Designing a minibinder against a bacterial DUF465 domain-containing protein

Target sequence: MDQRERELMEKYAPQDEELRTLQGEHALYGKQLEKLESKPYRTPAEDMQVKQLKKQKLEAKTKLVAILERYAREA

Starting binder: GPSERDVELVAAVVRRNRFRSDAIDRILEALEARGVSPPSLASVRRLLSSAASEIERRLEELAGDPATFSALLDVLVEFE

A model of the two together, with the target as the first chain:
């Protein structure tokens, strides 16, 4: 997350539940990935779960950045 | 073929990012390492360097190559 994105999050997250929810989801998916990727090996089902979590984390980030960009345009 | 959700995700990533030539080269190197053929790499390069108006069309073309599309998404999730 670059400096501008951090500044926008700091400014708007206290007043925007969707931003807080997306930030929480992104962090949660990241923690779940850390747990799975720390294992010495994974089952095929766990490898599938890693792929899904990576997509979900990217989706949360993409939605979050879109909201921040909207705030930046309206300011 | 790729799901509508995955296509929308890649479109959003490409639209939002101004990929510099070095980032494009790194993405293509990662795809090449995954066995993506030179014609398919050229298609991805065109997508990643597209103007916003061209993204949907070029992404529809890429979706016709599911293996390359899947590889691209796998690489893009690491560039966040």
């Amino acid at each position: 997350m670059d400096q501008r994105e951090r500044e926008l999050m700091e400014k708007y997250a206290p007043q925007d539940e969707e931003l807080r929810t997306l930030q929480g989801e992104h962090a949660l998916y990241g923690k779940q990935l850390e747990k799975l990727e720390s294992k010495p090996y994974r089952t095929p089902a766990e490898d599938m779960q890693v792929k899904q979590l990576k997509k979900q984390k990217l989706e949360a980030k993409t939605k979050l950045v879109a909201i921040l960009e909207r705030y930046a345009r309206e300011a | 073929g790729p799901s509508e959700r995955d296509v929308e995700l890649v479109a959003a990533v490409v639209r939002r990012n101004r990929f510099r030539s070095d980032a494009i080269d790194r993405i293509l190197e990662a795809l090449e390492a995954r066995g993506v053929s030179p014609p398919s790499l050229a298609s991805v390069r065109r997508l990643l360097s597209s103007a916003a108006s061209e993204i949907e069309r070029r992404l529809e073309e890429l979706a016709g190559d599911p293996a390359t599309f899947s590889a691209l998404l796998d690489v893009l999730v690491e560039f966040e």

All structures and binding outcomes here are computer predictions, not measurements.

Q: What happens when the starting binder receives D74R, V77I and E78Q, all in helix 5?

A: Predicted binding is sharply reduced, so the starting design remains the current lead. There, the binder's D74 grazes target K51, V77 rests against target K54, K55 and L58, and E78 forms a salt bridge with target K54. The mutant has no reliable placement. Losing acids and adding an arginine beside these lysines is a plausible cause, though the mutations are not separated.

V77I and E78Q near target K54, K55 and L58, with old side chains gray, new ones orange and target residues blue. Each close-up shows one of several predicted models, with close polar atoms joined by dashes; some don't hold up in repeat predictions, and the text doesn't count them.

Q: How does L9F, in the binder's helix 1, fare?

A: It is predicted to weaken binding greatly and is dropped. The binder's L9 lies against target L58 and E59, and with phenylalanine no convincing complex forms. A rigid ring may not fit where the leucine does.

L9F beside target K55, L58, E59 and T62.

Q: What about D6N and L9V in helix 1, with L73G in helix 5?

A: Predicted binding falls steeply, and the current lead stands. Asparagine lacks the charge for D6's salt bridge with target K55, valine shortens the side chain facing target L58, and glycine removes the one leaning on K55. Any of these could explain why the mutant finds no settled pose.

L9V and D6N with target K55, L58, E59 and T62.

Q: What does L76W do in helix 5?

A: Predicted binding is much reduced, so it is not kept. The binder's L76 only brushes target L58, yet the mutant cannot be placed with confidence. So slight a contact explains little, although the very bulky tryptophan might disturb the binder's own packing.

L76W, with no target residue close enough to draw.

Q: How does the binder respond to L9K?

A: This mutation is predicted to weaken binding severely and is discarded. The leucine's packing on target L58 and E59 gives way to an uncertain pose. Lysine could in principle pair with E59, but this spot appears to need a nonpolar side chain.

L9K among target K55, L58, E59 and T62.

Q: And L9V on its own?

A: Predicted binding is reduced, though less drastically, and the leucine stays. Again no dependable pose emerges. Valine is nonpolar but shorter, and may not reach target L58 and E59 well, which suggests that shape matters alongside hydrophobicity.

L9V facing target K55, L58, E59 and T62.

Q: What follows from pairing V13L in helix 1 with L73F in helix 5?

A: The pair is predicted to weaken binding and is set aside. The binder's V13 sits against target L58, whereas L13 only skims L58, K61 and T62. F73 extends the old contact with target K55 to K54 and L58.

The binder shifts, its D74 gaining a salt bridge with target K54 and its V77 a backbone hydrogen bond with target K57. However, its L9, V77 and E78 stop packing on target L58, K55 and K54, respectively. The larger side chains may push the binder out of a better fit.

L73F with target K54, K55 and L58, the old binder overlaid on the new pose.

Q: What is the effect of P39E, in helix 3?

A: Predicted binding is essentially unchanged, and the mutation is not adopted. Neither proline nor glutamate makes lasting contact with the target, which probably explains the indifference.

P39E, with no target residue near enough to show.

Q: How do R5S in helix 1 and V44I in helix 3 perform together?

■ ■ ■ ■ ■ ■ ■

- Your assignment
Please give back exactly the lines of this listing beginning at the line with "A: Predicted binding falls" and ending with the line with "A: Predicted binding is much", both included, and nothing else.

- Task answer
A: Predicted binding falls steeply, and the current lead stands. Asparagine lacks the charge for D6's salt bridge with target K55, valine shortens the side chain facing target L58, and glycine removes the one leaning on K55. Any of these could explain why the mutant finds no settled pose.

L9V and D6N with target K55, L58, E59 and T62.

Q: What does L76W do in helix 5?

A: Predicted binding is much reduced, so it is not kept. The binder's L76 only brushes target L58, yet the mutant cannot be placed with confidence. So slight a contact explains little, although the very bulky tryptophan might disturb the binder's own packing.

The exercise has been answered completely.